ABOUT THIS TASK: Output only the lines from the start of the entries through the line holding "Predicted complex (target, then". Each line must match the original exactly.

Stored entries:
□ □ □ □ □ □ □

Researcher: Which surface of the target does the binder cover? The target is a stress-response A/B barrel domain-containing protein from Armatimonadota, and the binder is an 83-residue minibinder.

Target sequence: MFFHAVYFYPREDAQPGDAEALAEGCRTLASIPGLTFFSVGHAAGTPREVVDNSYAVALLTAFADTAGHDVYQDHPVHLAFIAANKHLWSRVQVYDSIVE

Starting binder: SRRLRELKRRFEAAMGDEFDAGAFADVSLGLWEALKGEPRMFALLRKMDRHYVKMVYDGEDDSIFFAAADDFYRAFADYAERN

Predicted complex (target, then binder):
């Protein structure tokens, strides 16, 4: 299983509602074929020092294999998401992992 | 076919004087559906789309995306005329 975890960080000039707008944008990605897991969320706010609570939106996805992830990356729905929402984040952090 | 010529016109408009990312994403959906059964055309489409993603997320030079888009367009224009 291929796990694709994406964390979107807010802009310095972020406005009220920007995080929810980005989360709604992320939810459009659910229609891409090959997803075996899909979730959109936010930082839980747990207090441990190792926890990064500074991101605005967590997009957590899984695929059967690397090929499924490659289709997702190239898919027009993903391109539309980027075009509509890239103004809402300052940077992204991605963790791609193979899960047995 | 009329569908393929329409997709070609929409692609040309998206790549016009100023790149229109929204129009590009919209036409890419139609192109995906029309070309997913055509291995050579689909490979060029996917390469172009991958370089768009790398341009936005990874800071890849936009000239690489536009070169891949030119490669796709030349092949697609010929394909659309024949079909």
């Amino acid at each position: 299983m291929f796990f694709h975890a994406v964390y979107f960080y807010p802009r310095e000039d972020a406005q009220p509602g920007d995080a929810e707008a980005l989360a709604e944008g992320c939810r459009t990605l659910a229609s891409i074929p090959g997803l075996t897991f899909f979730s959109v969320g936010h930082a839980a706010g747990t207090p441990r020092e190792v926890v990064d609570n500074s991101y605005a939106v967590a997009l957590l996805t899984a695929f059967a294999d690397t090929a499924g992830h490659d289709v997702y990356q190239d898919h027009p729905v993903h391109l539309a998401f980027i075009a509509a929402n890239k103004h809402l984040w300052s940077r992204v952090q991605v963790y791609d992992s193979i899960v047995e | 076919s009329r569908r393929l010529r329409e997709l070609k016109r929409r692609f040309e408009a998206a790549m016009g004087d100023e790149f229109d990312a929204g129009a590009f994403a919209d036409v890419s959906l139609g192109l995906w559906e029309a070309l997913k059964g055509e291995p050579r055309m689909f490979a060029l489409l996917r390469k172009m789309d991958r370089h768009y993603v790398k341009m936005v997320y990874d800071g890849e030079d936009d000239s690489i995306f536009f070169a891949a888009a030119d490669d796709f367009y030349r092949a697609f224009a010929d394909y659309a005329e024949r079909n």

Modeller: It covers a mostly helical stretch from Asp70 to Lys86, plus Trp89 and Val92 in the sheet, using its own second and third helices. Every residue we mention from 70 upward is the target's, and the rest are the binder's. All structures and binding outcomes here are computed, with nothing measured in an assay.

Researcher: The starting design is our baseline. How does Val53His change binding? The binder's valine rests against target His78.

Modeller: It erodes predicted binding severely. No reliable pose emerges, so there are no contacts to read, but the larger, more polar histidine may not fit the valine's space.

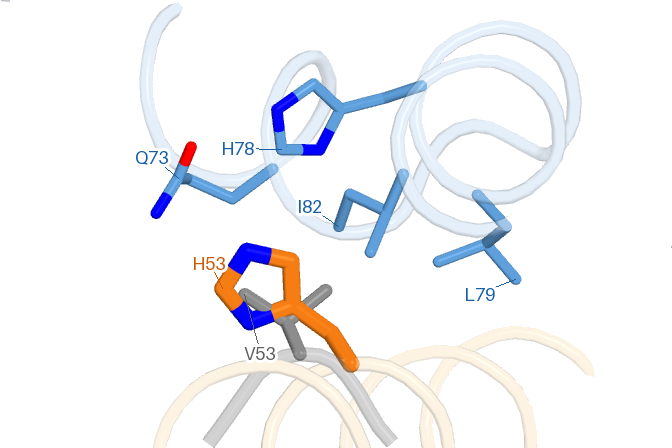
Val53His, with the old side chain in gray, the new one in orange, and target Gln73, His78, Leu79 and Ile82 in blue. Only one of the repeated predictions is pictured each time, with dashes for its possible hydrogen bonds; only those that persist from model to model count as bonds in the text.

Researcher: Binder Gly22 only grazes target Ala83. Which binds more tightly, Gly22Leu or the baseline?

□ □ □ □ □ □ □

REPLY TO THE TASK:
Researcher: Which surface of the target does the binder cover? The target is a stress-response A/B barrel domain-containing protein from Armatimonadota, and the binder is an 83-residue minibinder.

Target sequence: MFFHAVYFYPREDAQPGDAEALAEGCRTLASIPGLTFFSVGHAAGTPREVVDNSYAVALLTAFADTAGHDVYQDHPVHLAFIAANKHLWSRVQVYDSIVE

Starting binder: SRRLRELKRRFEAAMGDEFDAGAFADVSLGLWEALKGEPRMFALLRKMDRHYVKMVYDGEDDSIFFAAADDFYRAFADYAERN

Predicted complex (target, then binder):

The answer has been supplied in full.